Many of what we consider today as commonplace, easily curable medical situations (I’m not going to list them here, but you can Google a list easily), constituted absolute death sentences as recently as sixty years ago. As a child of four, for example, I contracted scarlet fever. The Board of Health quarantined my parents’ home for 60-days. The tribal medicine man confined me to a hospital for 21-days, pumping my tender 4-year old butt with penicillin shots every 8-hours. Today, the medicine man calls this Strep Throat. Liquid Amoxicillin knocks it out in about 4-days. No hospital. No quarantine. No big deal.
Here’s my point. I was lucky. I contracted the disease in 1946. It was life threatening at the time. Sir Alexander Fleming, who never knew me, discovered penicillin in 1928, but it didn’t come into widespread use until Howard Florey and Ernst Chain found a way to isolate the active ingredient and developed a way to administer it to the sick. That didn’t happen until the early ‘40s.
I had a friend who died from an inoperable brain aneurism. That was 20-years ago. Back then, whenever the tribal medicine man discovered this sort of thing, he told the patient to go home and not to do anything exerting. Essentially, he was telling the patient to go home, lie down, and wait for it to burst. If he was lucky, he’d die instantly, otherwise he’d get to exist, perhaps indefinitely, as a human vegetable, a literal financial sinkhole for his family.

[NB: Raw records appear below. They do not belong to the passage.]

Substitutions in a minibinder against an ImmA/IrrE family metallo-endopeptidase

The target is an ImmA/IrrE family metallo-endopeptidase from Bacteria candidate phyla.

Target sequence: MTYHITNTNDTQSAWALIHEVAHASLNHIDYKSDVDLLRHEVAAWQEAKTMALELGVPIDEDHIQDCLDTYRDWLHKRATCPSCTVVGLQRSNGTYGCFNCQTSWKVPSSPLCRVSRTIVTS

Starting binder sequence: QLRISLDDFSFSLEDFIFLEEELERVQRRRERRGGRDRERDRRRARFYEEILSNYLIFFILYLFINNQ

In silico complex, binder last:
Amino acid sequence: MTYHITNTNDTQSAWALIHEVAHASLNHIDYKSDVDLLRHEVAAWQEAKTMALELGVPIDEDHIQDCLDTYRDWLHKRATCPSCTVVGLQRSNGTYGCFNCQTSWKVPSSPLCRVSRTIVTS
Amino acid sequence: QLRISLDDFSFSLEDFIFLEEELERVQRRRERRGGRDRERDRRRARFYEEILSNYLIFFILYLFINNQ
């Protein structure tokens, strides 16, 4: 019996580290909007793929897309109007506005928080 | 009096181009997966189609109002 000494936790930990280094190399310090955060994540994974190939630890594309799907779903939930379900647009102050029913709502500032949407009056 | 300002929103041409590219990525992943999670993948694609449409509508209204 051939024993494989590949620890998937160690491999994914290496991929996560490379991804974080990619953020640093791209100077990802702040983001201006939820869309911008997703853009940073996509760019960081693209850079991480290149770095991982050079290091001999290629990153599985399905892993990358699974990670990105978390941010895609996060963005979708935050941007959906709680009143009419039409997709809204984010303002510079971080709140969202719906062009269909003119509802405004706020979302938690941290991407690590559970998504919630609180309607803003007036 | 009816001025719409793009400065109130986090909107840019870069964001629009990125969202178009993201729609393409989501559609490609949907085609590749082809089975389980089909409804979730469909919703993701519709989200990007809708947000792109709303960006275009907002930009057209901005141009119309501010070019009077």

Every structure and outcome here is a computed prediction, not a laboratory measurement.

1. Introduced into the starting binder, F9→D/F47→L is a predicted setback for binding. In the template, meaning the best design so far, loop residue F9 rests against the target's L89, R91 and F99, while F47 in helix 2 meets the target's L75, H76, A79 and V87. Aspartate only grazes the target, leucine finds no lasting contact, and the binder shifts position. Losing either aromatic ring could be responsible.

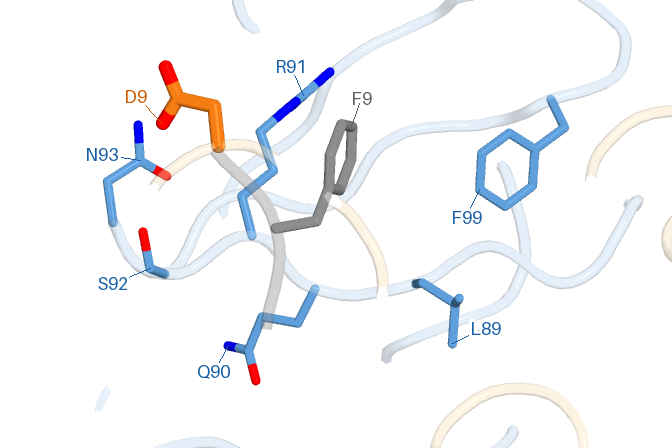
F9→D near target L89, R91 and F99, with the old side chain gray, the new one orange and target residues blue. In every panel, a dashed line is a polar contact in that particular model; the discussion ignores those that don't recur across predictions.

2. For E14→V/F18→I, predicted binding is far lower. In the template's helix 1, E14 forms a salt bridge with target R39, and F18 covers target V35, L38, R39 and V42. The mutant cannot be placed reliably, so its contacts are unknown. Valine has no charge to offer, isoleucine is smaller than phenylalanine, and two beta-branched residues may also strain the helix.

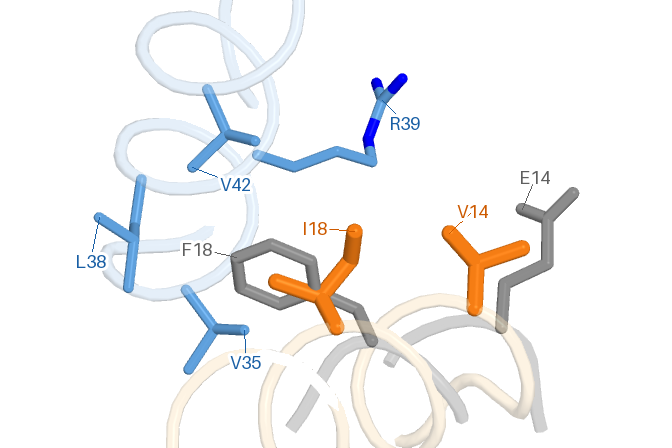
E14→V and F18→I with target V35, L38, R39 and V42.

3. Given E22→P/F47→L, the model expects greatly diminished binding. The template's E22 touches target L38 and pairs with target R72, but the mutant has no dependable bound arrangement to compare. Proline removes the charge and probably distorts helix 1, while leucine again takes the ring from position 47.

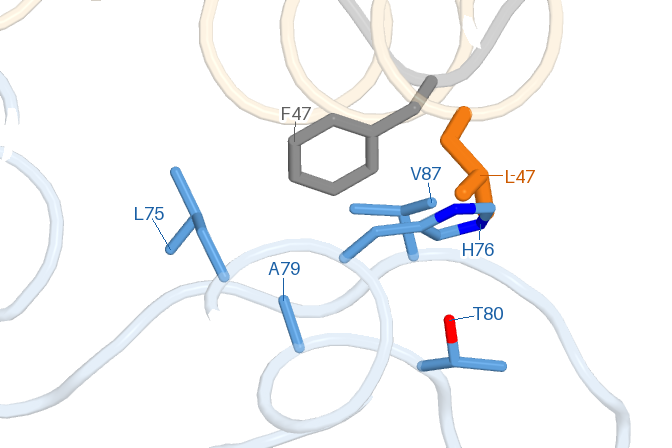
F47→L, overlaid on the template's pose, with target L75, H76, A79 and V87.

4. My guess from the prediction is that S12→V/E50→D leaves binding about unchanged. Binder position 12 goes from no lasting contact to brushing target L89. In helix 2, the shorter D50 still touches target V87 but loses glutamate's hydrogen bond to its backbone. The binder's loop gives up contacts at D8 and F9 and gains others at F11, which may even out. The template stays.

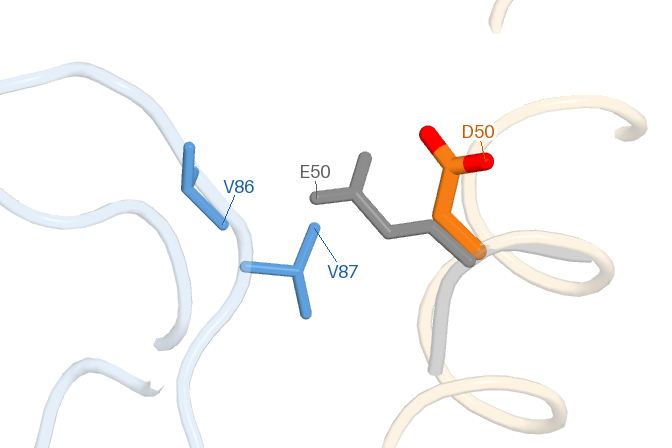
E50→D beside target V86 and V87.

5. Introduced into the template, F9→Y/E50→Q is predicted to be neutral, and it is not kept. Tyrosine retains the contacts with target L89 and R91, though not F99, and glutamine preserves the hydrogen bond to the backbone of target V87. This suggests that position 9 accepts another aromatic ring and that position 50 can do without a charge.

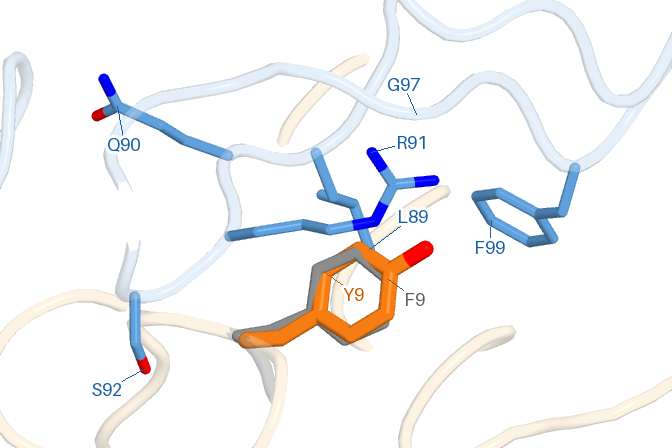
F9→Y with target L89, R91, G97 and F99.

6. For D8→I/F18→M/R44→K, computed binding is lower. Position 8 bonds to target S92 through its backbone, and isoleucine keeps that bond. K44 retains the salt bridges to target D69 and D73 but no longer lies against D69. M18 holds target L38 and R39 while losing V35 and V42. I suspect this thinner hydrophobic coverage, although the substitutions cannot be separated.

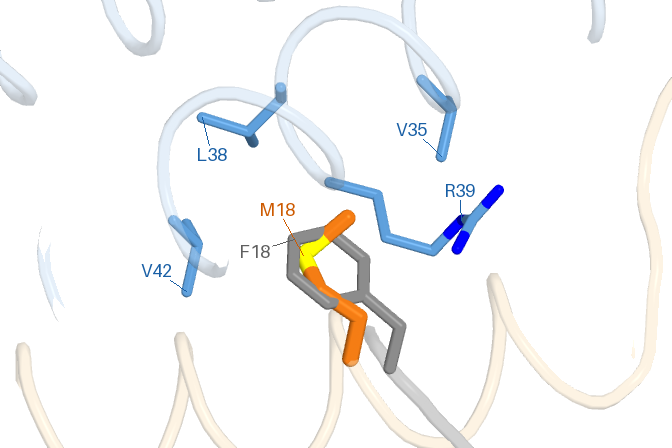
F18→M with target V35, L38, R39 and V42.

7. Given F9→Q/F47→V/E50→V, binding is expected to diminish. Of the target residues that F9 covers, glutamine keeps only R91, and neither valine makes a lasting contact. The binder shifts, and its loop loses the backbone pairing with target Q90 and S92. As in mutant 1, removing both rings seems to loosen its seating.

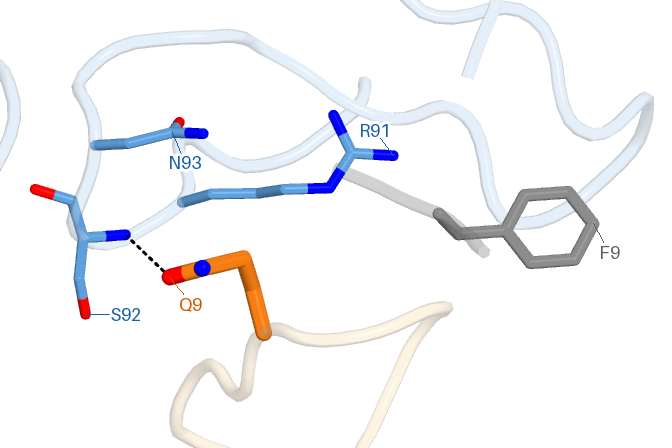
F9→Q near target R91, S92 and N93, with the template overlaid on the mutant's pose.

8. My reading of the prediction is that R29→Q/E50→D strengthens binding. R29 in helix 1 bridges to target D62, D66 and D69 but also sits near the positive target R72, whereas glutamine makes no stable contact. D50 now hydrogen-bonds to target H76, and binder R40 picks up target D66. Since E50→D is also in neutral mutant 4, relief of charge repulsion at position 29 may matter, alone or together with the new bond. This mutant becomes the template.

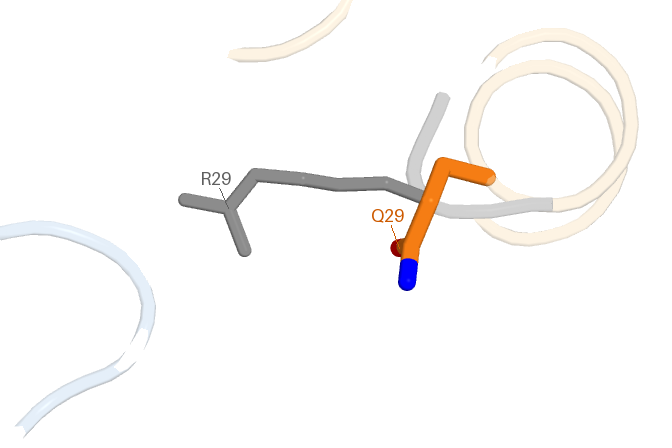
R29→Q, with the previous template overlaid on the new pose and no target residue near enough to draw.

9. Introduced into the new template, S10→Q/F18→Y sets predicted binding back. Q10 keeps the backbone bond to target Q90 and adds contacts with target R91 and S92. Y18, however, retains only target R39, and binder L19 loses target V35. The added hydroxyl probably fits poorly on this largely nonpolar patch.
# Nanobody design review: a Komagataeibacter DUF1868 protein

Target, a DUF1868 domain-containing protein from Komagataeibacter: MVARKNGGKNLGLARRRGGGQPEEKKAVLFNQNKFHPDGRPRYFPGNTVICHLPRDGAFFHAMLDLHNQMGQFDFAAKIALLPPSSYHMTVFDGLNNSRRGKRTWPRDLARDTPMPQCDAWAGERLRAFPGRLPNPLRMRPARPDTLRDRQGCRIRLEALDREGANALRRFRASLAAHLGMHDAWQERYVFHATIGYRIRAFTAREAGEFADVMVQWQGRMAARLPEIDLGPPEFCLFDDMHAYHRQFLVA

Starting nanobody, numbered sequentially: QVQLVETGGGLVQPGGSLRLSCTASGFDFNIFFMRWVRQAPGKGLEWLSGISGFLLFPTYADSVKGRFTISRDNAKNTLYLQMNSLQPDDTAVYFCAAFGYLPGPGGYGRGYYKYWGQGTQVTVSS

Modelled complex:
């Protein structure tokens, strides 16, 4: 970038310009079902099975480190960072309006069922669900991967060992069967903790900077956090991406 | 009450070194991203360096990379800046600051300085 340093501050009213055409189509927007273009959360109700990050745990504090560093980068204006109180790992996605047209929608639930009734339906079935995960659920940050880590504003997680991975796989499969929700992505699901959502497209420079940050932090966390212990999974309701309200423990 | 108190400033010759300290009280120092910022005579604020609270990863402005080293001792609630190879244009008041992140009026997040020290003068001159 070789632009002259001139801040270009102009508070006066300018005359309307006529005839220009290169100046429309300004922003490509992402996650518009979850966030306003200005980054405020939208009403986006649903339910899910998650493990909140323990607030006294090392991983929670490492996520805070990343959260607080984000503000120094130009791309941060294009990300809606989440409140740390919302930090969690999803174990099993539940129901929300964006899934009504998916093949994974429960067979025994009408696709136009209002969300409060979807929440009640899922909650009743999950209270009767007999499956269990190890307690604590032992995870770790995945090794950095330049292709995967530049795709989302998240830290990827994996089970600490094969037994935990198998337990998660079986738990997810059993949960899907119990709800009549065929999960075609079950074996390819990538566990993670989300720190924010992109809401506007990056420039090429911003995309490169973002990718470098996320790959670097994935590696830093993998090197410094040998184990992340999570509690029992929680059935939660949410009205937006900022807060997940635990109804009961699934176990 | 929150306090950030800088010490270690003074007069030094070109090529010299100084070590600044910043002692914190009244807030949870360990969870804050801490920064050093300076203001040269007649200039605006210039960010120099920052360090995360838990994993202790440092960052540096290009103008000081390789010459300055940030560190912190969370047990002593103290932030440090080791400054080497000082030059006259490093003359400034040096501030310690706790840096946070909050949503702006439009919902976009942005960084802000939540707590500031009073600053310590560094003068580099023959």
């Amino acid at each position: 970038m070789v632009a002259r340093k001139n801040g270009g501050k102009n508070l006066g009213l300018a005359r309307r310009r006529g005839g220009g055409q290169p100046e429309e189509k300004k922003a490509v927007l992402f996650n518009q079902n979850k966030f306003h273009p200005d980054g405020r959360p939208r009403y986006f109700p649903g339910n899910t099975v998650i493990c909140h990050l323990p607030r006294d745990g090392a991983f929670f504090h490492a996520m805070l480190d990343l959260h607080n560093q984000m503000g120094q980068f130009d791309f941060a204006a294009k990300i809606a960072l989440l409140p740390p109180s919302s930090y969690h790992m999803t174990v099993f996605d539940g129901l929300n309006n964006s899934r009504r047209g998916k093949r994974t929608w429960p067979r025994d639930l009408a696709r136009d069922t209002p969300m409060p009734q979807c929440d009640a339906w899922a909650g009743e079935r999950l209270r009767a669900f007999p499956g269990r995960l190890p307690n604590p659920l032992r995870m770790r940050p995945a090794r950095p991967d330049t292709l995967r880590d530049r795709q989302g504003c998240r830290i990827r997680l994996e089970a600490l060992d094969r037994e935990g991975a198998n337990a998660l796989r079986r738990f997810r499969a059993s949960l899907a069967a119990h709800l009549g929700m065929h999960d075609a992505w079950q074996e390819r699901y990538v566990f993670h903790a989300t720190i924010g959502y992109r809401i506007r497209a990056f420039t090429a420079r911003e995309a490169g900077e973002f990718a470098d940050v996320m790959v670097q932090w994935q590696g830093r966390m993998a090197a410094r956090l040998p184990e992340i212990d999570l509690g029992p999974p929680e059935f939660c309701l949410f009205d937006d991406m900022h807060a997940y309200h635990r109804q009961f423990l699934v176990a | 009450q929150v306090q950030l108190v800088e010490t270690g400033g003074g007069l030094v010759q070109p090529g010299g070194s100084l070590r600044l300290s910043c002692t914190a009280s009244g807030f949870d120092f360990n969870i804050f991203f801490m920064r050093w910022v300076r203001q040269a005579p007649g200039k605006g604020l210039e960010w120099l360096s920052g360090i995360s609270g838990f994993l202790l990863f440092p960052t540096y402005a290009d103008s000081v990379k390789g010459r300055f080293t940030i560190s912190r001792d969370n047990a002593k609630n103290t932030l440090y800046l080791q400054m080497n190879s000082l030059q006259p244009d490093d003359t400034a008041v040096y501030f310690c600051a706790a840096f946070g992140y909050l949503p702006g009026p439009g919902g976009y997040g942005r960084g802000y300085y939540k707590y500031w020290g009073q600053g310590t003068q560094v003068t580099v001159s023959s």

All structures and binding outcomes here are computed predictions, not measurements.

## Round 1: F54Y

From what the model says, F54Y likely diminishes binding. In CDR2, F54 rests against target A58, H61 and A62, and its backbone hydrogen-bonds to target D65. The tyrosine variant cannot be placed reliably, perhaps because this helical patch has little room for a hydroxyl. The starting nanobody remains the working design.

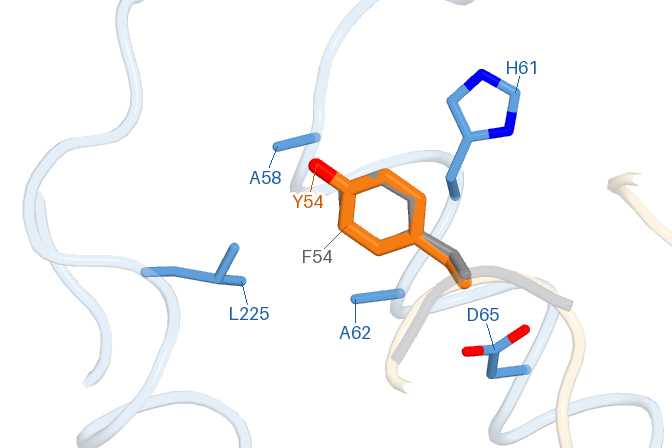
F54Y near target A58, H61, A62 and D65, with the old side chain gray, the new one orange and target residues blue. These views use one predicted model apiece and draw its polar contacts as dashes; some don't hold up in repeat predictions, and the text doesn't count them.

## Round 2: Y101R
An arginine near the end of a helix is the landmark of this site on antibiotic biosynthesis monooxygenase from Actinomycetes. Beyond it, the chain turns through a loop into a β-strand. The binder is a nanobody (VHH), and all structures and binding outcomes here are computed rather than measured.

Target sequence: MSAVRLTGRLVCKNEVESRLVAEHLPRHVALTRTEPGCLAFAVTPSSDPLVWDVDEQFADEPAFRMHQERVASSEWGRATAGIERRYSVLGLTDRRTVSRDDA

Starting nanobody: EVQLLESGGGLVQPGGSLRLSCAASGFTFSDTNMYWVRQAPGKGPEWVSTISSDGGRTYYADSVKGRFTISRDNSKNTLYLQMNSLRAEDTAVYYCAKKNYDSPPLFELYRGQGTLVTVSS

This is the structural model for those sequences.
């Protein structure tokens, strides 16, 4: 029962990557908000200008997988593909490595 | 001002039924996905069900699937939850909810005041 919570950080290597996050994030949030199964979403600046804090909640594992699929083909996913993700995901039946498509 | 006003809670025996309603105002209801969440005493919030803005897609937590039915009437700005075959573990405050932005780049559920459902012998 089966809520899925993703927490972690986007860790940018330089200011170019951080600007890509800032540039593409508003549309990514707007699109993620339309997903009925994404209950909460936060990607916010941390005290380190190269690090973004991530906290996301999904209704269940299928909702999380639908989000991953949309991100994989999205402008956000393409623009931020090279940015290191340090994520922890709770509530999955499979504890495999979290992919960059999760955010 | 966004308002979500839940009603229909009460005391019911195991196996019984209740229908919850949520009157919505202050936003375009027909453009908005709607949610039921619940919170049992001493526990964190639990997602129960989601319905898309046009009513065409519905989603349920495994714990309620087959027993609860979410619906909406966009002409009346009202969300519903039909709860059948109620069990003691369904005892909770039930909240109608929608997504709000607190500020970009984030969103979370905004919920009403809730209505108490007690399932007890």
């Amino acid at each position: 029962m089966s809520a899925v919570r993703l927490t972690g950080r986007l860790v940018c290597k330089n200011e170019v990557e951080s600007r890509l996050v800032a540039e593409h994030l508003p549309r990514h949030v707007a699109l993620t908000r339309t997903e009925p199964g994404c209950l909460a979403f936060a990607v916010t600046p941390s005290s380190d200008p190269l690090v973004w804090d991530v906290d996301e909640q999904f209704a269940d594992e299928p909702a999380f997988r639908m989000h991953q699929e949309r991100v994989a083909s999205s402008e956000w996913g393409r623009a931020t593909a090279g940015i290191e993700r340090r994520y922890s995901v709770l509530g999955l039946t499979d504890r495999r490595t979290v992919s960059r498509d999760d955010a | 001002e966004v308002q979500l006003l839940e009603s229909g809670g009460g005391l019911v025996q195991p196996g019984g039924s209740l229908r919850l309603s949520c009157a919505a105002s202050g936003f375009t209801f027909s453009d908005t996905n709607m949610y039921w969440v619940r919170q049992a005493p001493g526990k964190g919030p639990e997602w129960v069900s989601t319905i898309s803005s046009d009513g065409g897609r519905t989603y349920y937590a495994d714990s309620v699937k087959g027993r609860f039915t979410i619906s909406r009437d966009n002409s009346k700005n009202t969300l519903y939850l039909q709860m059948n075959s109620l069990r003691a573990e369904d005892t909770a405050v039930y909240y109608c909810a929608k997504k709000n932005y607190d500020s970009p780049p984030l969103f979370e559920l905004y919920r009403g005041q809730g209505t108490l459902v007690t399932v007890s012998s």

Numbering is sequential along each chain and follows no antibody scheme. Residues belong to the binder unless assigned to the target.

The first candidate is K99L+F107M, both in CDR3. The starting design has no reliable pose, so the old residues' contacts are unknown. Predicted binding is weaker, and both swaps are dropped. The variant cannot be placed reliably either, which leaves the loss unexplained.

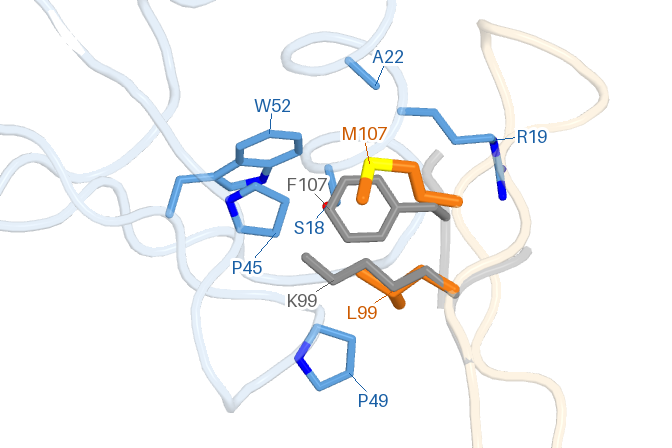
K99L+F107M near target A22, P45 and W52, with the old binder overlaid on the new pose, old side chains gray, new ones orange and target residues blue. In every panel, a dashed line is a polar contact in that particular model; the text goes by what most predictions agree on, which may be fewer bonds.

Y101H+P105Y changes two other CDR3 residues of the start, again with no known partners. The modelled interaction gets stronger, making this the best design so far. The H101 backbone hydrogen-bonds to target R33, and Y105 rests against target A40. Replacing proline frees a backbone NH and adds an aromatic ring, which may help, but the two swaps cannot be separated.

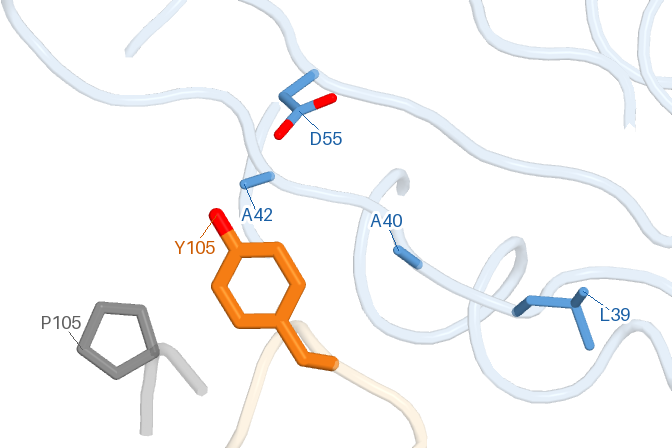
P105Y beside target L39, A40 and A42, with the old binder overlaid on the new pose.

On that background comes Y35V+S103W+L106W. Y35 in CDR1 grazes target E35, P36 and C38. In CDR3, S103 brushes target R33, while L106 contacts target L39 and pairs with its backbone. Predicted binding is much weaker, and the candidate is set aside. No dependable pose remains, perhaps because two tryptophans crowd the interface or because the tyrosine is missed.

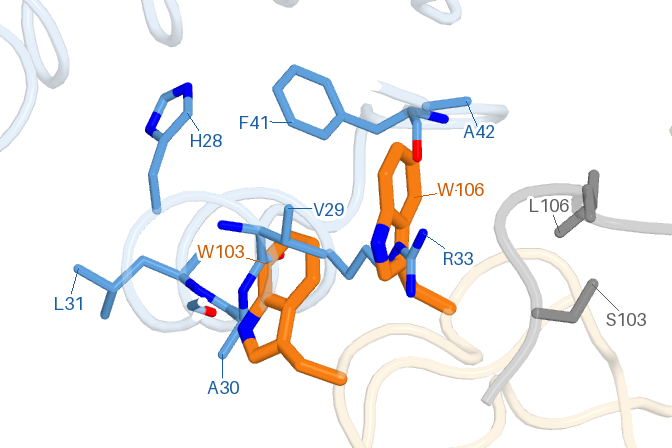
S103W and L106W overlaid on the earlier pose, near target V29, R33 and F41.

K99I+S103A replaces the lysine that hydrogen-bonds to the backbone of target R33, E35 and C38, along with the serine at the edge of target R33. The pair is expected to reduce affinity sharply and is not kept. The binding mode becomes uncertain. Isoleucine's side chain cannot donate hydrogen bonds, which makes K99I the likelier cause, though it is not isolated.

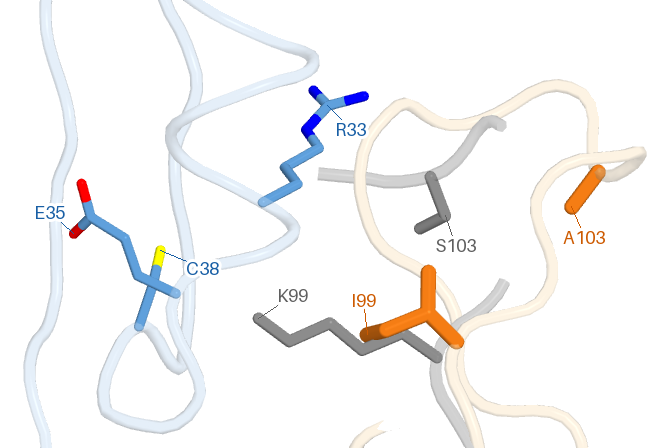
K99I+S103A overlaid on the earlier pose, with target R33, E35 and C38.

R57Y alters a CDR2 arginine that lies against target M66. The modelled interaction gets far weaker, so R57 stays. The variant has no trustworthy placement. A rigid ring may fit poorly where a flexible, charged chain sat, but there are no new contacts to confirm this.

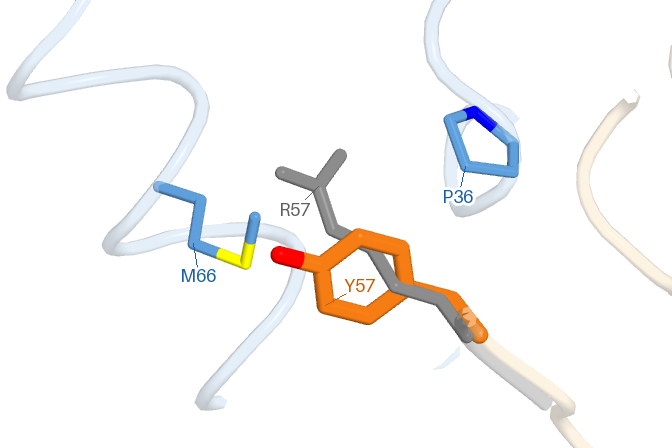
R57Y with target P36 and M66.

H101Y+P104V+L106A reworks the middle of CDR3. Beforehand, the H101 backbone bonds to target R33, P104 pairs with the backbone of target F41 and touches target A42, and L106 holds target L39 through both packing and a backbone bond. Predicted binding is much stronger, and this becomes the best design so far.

Today, medical science can save some of these cases. Have you ever heard of suspended animation? Medical science calls it hypothermic cardiac standstill. They reduce a patient’s body temperature to such a cold temperature that it stops the heart. There is no pulse, brainwaves or heartbeat. All metabolic processes cease. The patient is clinically dead. The surgeon then removes the aneurism and reintroduces a warm blood flow that restarts the heart and reactivates the brain.
Is it a dangerous procedure? Yes, it is. The experts use it as a last resort. The failure rate is 25%. That’s high. Would I submit to it if need be? Yes, I would. I rather have three chances in four of living the rest of my life normally. Besides, I’ve never thought of dying as the worst thing that can happen to me.
Medical science will find a cure for cancer. It will find a cure for many other things, too. A few things have to happen first, though. One, we have to stop assuming that current reality is absolute. Second, we have to come to understand that much of our religious dogma ignores the fact that resuscitating organs is vastly different from resuscitating viable human beings. Third, we have to find a way to make sure that the lives medical scientific discoveries will prolong will have a world in which anyone would want to live.
This column is long enough. I’ll write about the other discussion topic, death and eternal life, some other time. I’ll just say this about eternal life. Based on some of my personal experiences with certain people who claim to have tickets to eternal life, I’d rather not.